## ACTION ITEM:
The lines to copy are those in the listing that hold the word "complementarity".

## DATA IN THIS EXERCISE:

* * * *

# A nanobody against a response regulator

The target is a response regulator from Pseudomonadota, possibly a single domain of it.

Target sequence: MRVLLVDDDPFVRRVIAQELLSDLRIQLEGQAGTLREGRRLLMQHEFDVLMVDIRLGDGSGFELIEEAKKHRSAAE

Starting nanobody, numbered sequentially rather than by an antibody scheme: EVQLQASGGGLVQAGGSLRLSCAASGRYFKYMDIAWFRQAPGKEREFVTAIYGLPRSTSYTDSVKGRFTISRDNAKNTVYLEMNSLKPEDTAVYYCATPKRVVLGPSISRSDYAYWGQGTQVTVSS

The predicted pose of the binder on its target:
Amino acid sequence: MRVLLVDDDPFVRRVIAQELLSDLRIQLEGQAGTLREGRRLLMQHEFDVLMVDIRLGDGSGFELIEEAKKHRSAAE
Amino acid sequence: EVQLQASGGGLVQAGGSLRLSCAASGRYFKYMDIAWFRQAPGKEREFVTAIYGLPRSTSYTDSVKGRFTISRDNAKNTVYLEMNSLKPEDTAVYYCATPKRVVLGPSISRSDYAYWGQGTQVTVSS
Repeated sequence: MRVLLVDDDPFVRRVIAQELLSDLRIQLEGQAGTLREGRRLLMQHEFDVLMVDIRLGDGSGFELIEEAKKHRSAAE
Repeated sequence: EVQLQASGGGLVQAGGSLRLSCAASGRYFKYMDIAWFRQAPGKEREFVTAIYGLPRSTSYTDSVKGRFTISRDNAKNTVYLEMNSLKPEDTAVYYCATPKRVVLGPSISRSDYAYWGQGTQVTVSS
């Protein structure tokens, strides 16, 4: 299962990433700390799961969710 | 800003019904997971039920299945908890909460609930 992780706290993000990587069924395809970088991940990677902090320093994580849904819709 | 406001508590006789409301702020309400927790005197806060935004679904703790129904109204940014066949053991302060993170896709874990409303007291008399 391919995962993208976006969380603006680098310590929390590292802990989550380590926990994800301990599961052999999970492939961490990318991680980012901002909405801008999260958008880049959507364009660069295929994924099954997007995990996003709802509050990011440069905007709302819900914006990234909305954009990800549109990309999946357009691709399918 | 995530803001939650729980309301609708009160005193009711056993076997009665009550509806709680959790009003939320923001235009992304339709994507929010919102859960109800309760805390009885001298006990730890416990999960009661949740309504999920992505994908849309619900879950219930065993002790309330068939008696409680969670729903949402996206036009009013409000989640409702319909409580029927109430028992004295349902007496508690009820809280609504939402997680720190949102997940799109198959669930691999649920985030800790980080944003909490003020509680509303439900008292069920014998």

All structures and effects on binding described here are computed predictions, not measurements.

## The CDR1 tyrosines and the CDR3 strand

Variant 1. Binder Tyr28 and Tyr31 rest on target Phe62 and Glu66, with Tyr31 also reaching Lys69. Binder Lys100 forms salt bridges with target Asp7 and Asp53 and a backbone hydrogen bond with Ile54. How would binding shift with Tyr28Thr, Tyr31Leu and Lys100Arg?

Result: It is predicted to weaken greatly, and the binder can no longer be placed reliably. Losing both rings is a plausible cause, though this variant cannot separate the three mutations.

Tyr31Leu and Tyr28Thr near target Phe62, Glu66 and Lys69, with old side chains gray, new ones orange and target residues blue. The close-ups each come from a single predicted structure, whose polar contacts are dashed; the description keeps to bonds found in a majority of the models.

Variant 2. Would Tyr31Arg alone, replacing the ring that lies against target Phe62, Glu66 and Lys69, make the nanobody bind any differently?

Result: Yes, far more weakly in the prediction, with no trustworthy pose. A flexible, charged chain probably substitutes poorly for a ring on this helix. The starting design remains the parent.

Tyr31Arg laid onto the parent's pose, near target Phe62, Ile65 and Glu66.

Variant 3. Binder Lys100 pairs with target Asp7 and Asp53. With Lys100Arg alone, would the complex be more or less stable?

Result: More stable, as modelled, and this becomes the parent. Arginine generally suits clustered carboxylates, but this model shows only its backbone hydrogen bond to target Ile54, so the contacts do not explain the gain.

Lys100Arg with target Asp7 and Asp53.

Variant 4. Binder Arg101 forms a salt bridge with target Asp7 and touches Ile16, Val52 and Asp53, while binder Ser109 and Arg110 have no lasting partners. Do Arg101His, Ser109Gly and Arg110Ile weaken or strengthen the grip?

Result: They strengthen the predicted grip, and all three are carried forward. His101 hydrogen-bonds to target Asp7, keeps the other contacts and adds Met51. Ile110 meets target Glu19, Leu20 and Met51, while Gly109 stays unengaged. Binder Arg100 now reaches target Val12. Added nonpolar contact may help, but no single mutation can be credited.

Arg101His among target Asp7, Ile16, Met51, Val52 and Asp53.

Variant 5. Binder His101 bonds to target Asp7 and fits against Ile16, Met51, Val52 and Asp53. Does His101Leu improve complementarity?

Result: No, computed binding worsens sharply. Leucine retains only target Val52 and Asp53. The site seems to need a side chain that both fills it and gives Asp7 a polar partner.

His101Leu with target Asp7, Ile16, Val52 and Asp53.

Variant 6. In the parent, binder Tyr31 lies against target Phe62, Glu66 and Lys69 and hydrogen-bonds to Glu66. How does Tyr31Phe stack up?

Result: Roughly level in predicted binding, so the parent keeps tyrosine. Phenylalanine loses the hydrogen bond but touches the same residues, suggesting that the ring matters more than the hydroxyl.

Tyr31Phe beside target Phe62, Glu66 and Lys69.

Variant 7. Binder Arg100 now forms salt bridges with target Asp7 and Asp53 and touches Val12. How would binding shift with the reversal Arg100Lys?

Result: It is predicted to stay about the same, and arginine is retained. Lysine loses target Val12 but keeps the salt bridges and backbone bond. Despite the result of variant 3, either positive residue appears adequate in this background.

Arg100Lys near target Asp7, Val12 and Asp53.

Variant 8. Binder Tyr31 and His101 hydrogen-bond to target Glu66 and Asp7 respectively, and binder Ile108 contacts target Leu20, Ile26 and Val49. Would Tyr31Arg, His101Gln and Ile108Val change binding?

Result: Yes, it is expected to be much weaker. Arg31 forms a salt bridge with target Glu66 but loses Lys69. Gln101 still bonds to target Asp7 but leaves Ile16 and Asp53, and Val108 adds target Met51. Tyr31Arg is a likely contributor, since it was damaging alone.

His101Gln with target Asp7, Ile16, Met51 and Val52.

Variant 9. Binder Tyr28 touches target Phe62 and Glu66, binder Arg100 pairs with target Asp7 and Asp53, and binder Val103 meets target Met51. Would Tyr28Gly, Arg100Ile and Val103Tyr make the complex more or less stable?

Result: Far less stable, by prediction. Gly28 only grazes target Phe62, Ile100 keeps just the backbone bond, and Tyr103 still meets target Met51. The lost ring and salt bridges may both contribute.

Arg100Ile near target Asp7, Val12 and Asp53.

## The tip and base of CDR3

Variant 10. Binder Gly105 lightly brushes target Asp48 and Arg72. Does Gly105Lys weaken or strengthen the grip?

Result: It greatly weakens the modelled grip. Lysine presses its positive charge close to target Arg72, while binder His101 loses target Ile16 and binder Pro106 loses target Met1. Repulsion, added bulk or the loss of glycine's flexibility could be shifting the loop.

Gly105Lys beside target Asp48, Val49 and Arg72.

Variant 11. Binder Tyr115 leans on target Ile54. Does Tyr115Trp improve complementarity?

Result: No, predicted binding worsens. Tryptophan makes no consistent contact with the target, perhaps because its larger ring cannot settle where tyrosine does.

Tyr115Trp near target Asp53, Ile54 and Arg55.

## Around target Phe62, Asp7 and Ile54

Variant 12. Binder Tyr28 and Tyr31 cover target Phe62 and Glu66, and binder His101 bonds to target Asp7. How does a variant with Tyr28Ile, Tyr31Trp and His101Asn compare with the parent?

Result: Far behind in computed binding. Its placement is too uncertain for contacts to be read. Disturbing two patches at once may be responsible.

* * * *

## RESULT:
Variant 5. Binder His101 bonds to target Asp7 and fits against Ile16, Met51, Val52 and Asp53. Does His101Leu improve complementarity?
Variant 11. Binder Tyr115 leans on target Ile54. Does Tyr115Trp improve complementarity?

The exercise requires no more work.